“哈哈哈哈哈哈哈!我可是人,堂堂正正的人!”那中年男子笑起来,声音浑厚有力,傲视一切的态度让夏知了皱了皱眉。

“你不知道你多幸运!普通人想长生可是到死都没能达成。短短数十载。何其短暂啊!而你却轻松达到了。还把那玩意耍的团团转。何其快哉!”

“我只是凡人。生老病死本是常事。你把我放下来。我快难受死了。”夏知了心想,这个人就是疯子。

“放你?怎么可能放了你?以凡人之躯,承受妖魔之苦。你还说你不是妖怪?你还说你能力普通人怎么可以比?他们早就死的不能再死了!”突然放大的脸,紧接着抓着夏知了的衣领往上一提。他脸上的每一个毛孔都能清楚的瞧见。坑洼不平的脸,长满了褶子。干巴巴的皮肤。这哪里是什么中年人?分明是老妖怪。

“啊!!”夏知了疼得大叫,叫声堵在喉咙里,嗓子很疼,肩膀更疼。撕裂的伤口,新伤连着旧伤。血覆盖结痂的地方不断流出。

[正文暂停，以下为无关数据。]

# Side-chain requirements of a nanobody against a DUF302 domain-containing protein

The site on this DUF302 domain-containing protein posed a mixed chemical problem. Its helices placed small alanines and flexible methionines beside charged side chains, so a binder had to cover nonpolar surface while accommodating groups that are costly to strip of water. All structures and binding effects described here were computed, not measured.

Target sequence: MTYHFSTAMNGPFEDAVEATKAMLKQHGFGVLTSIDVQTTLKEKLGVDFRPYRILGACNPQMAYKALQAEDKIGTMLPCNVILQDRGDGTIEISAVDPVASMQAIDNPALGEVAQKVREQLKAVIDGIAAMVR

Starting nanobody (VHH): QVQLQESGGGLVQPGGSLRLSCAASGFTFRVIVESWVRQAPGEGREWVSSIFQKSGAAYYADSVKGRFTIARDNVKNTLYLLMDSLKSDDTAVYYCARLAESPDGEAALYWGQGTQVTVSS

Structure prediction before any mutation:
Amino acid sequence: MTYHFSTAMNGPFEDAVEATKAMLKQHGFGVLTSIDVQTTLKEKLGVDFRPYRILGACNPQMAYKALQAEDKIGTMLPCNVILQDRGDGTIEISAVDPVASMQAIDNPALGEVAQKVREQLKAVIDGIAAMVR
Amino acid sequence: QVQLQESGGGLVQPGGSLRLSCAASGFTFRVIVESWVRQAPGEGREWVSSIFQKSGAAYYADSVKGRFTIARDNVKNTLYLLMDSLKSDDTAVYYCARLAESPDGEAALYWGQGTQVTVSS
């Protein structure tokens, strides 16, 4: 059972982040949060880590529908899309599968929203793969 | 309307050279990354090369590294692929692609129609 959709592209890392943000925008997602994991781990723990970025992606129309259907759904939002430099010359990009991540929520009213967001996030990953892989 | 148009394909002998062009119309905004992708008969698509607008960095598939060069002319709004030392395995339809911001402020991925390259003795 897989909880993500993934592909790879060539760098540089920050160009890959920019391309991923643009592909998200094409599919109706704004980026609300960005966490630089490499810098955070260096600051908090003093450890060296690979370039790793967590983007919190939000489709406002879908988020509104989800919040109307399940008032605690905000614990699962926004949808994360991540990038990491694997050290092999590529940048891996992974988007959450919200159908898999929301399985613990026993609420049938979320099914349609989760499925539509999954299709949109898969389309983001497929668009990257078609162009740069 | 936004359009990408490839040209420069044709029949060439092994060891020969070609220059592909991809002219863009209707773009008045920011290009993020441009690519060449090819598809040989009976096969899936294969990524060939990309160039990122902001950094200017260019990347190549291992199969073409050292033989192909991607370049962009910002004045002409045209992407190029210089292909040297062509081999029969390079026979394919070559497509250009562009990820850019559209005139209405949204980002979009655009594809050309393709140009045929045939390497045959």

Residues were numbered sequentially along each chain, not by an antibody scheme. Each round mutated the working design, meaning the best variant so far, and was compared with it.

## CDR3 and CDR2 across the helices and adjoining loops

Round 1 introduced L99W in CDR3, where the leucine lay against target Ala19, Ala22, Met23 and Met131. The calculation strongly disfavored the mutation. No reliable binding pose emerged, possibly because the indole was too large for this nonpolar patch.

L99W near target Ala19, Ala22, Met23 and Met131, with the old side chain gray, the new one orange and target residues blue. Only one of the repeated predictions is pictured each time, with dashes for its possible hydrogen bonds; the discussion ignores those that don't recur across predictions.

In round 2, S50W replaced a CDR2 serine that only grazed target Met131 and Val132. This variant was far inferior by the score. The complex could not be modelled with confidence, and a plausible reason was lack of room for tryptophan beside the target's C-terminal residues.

“你看你多幸运啊!不死就算了,还有这么强的能耐。我得把你的心拿出来好好的研究一番。”中年男子一拳打在她心口处,疼得她几乎窒息。当初自己抗打抗摔,把墨月的心掏出来也没觉得那么疼。现在,她离死也不远了,连抬一根手指头的力气也没有。墨月就给她的生命力,刚刚好,活不好死不了。

“不行!得经过仪式。不然它就死了,没什么用。”

夏知了看不清石台下的脸,根据模糊的轮廓,听着声音依稀能知道对方是谁?

“它没用。墨月怎么会放到它身上?”

“墨月也是经过仪式的,不然就会付出惨痛的代价。他不同,而你是人。”小白的声音听起来很着急。

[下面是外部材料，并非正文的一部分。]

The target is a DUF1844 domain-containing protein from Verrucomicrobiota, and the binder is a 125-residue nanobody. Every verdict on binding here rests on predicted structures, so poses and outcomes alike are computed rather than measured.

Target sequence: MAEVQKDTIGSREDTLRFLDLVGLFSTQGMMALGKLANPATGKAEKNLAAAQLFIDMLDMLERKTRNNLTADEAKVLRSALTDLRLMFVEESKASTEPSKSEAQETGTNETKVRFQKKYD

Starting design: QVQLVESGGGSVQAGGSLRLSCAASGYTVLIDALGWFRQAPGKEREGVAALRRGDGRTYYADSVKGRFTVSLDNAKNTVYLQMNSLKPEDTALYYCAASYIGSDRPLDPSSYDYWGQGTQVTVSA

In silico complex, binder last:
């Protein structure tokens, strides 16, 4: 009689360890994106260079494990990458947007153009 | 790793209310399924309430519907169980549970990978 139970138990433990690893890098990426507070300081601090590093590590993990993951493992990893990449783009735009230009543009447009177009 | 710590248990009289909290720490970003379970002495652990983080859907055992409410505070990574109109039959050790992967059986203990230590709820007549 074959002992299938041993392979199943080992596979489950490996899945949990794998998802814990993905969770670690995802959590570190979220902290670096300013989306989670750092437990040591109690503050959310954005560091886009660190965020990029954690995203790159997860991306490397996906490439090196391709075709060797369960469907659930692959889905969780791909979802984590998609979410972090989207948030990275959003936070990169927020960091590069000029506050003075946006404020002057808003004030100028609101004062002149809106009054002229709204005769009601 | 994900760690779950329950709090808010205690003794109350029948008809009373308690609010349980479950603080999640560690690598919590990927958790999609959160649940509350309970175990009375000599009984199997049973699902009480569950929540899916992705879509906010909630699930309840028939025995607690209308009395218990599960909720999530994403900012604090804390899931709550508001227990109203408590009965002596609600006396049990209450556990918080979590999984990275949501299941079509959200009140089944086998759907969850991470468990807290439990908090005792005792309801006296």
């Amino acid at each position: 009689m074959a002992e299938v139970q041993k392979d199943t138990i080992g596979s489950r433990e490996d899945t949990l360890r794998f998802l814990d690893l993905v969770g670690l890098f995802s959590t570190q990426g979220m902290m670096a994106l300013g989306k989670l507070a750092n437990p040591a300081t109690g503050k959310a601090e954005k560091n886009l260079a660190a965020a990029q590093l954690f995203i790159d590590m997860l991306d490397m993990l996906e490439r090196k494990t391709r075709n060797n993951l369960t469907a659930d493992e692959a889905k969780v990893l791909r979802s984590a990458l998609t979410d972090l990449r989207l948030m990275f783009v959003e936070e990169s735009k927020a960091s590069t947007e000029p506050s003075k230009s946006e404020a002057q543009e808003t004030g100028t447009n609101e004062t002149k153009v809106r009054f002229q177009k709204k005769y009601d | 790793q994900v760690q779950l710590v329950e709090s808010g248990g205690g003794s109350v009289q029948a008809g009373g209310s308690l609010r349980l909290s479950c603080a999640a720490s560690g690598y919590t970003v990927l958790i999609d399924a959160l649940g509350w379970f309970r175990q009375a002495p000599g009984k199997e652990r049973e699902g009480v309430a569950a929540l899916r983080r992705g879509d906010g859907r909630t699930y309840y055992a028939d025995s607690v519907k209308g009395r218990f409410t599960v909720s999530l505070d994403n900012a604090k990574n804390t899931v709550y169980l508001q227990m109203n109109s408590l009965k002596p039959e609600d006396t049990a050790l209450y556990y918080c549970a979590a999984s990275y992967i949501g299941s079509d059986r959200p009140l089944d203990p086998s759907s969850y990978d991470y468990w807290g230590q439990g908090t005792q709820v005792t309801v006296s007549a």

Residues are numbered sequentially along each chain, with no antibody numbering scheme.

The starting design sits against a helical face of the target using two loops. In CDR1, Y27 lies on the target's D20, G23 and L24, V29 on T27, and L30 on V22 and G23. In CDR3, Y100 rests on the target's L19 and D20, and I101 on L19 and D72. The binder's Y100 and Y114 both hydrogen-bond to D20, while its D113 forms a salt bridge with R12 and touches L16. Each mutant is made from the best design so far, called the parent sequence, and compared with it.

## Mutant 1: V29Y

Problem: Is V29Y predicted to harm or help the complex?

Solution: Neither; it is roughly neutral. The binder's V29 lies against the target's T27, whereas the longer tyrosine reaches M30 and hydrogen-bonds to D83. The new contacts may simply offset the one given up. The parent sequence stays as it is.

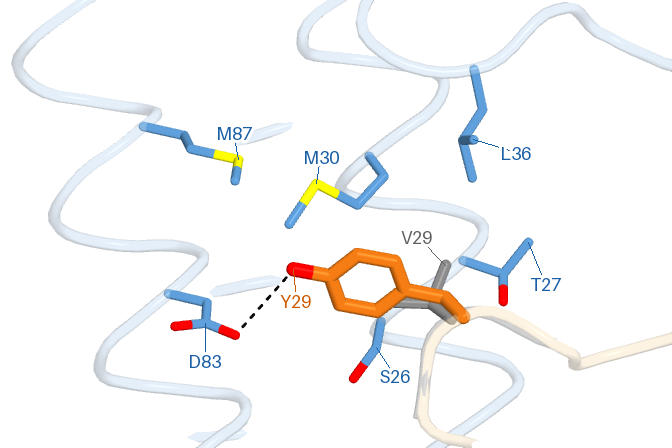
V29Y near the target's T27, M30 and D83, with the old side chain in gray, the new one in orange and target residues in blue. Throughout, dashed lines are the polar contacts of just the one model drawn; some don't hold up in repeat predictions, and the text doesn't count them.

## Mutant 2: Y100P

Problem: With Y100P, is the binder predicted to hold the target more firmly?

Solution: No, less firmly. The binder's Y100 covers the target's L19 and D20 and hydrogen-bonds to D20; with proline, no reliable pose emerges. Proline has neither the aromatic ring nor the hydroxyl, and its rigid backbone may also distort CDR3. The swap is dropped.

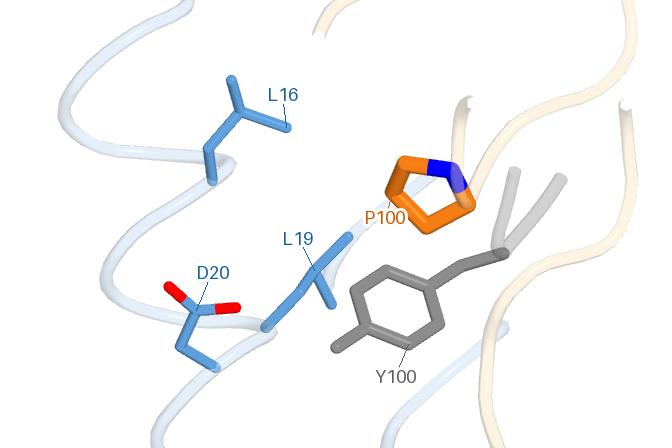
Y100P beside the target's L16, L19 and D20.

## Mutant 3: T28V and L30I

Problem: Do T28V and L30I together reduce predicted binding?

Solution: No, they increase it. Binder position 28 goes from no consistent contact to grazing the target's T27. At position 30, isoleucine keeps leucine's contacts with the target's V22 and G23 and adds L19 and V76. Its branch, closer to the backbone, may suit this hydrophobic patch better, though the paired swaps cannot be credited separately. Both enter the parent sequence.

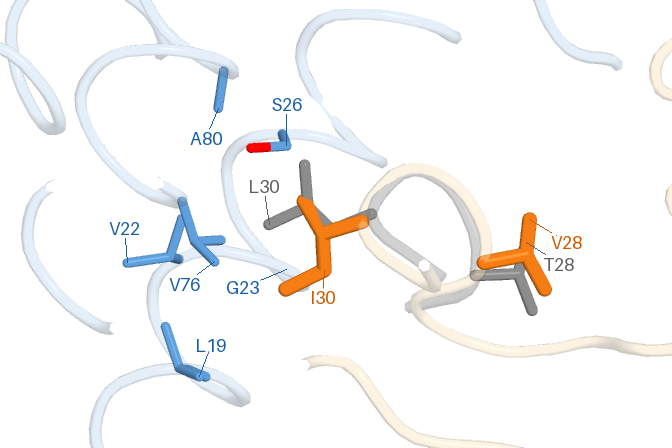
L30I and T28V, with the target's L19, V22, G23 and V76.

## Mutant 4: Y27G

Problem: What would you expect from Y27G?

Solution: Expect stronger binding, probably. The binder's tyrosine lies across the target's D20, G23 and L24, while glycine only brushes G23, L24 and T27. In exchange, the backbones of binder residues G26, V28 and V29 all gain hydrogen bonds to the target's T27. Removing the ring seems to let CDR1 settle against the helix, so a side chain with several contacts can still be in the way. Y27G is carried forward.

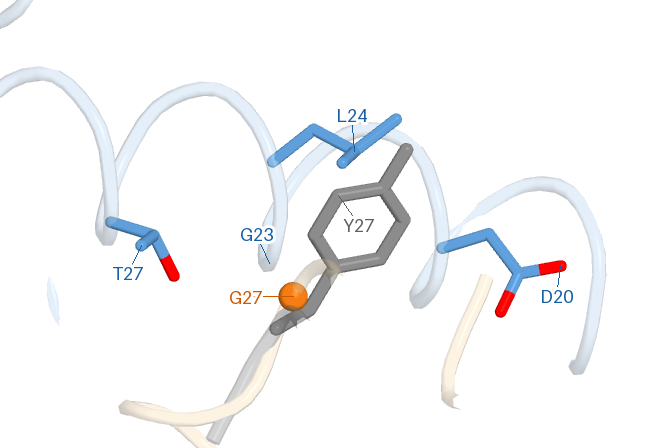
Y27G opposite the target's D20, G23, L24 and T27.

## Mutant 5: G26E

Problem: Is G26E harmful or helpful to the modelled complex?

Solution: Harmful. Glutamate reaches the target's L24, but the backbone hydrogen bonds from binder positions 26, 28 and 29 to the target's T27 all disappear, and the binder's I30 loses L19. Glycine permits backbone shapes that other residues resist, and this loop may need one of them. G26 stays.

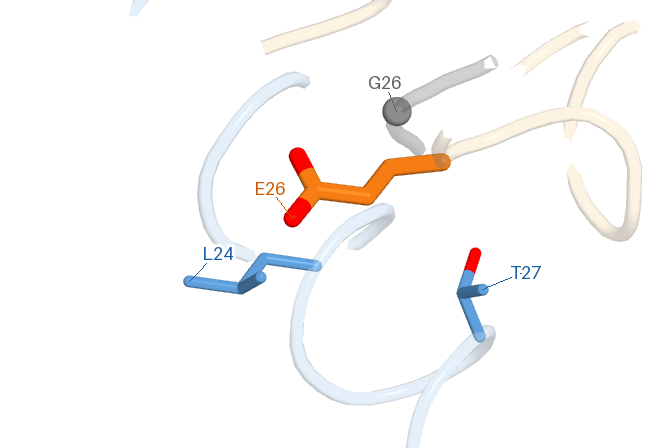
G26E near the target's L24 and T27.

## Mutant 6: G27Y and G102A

夏知了看着自己心口血红的印记,黄色的符纸上印着一个血红的鬼娃娃。娃娃狰狞的笑着。

“是啊。是啊。小白说得对,老大,你要小心些不然功亏一篑了。”

泪光中,夏知了终于看清石台下另一张脸。小白旁边站着的是夏知渊。他唯唯诺诺,神态愧疚。活像一只听话的狗。

“我得好好准备准备。”那长猿手臂没有刺穿她的胸口,只是沾着她的血在额头划了一刀,又贴上一道符。这是多担心她跑了啊。

符纸挡住了她的视线,夏知了笑了,她的声音像是在哭,呜咽着每个字音都混在一起。“别对我报太大希望,你会失望的。”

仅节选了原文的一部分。